2008 campaign books: part one
by Jerome Armstrong, Mon Nov 30, 2009 at 05:19:33 AM EST
I'll begin with Plouffe's book, from the beginning up till about December 2007.
There's three main points that I want to talk about from the book up to this point. And together they show the genius, and the political ineptitude, that delivered a win to Obama, and a loss to Clinton and Edwards.
First, the value of having had top strategists that worked the 2004 cycle & its relevance for the caucus strategy. This isn't always the case, in fact its far from being a good precedent to follow, but it was critical for '08. Plouffe writes:
Axlerod, in particular, pivoted Edwards message in late 2003 to what was later adopted by Obama. I remember being there at an Edwards event in Jan '04, and reading their lit saying "change for America" and thinking 'they ripped off our message' from the Dean campaign. It was a deft and nearly successful move by Axlerod for Edwards in Iowa. People forget how crazy that Dean drove the Democratic consultant establishment in 2003, but I'm sure these guys remember that hellish experience from their vantage point. Wolfson, Solis Doyle, and Penn had no such experience in 2003-4. They watched as outsiders. Now, Clinton did hire expertise from '04, like Karen Hicks & Jay Carson from Dean's campaign, and Peter Dauo from Kerry's GE campaign, but their voices were not in the inner circle-- I don't even think that Harold Ickes had much of a voice in the strategy that was used by Clinton early on and in particular with the caucus states.
Penn thought along the old lines of believing that the big states would decide who would win. Plouffe understood that this was going to be about the numbers if the first four states were not swept. The primary in fact became only about the delegate numbers (I wouldn't be surprised if the Republicans have their own sort of intra-party battle around the same issue in '12).
With the completion of the NV caucus, it was plain to see that Obama's campaign understand the new playing field: Clinton won the most votes but Obama won the most delegates. Fair or not, those are the rules, and it was political incompetence to run a strategy counter to a delegate-based one.

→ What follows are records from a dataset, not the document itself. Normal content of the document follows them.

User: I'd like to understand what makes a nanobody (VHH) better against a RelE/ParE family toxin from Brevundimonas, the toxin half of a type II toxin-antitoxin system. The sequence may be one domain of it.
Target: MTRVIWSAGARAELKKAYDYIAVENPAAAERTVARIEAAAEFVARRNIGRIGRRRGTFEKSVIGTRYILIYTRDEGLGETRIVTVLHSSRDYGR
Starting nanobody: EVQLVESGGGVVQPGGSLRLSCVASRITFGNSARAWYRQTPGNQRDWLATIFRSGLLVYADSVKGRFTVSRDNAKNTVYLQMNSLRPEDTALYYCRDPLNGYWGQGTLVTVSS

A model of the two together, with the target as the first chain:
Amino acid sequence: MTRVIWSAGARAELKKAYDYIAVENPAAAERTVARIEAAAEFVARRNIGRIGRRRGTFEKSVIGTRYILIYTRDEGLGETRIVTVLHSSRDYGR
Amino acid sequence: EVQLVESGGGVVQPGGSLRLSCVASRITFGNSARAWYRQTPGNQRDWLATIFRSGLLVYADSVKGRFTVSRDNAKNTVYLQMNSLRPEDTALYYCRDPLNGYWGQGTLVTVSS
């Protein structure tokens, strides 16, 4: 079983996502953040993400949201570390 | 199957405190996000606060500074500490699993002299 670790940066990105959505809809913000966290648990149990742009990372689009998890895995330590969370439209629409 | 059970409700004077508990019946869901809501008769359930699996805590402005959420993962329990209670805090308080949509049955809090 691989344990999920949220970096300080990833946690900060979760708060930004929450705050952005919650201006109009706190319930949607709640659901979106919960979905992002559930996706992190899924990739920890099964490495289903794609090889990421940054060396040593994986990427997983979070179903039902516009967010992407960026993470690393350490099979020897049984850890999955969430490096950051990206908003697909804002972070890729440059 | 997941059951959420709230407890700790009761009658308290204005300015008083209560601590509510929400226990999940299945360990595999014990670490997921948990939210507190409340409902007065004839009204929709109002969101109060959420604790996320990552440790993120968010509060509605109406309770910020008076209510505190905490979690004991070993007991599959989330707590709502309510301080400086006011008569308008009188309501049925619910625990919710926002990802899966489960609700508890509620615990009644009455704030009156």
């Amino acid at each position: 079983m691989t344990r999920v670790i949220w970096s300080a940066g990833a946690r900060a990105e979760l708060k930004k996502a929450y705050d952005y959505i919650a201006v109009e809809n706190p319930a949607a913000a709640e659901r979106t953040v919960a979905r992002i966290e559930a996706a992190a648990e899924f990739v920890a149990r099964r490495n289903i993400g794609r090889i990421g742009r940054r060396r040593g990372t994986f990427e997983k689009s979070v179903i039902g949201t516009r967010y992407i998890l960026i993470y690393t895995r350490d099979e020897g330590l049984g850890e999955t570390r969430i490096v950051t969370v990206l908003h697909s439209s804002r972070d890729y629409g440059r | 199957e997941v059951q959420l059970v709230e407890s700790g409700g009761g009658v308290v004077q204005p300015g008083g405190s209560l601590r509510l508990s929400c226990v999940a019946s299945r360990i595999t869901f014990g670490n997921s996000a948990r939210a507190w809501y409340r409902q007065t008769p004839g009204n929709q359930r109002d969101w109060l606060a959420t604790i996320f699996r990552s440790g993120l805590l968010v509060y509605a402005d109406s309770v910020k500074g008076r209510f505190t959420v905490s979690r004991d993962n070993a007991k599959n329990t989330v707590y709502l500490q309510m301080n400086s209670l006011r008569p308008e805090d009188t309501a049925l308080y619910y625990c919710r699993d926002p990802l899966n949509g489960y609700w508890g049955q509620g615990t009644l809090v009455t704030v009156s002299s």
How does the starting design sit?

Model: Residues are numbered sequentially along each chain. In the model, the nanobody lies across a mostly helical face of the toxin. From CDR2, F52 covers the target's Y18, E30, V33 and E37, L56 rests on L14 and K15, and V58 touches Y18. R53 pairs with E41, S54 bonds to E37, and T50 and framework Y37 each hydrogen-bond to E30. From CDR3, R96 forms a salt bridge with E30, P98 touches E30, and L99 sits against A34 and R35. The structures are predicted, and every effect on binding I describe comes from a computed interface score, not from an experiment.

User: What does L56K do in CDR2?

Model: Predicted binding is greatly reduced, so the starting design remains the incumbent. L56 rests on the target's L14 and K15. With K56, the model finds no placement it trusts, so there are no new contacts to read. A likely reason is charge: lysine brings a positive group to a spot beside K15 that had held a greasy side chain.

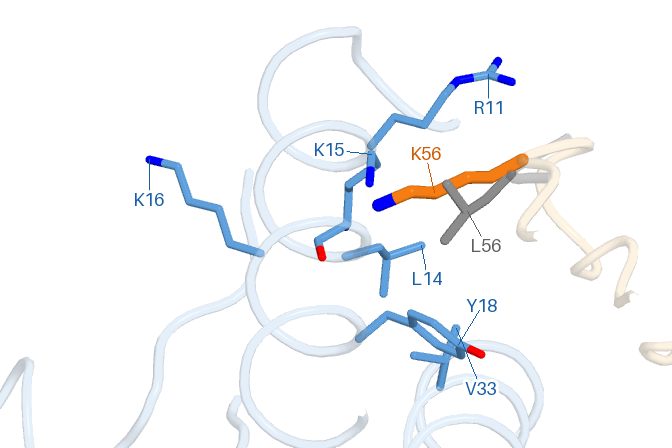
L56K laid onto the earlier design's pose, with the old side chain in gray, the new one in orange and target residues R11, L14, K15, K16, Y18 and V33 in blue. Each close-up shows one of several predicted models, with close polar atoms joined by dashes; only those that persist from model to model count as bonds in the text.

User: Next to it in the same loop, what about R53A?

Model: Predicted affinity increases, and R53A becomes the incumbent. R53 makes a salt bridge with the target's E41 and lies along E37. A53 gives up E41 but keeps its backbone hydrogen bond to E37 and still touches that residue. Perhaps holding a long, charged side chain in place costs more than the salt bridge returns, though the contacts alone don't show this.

Second, the behind-the scenes coordination of getting Clinton to take Michigan & Florida off the table. The MI strategy in particular was amazing, and I'm glad that Plouffe laid it out. I posted a lot about this back in 2007 and early 2008. There were plenty of Obama runners that denied it here, but I knew it was the case because I'd talked with the Edwards people that executed the Obama-led strategy. It was dumbfounding to me at the time, that Clinton's team let Michigan be taken off the table. To this day, I don't know what they were thinking. In fact, oh nevermind, its just mind-boggling... and then there's Florida:
The Clintons have proven through the years to be politically savvy and relentlessly tough. If they fretted about these calendar issues as much as we did, there is no way they would hav allowed their supporters on the rules committee to go along with having the Florida primary eliminated from the equation.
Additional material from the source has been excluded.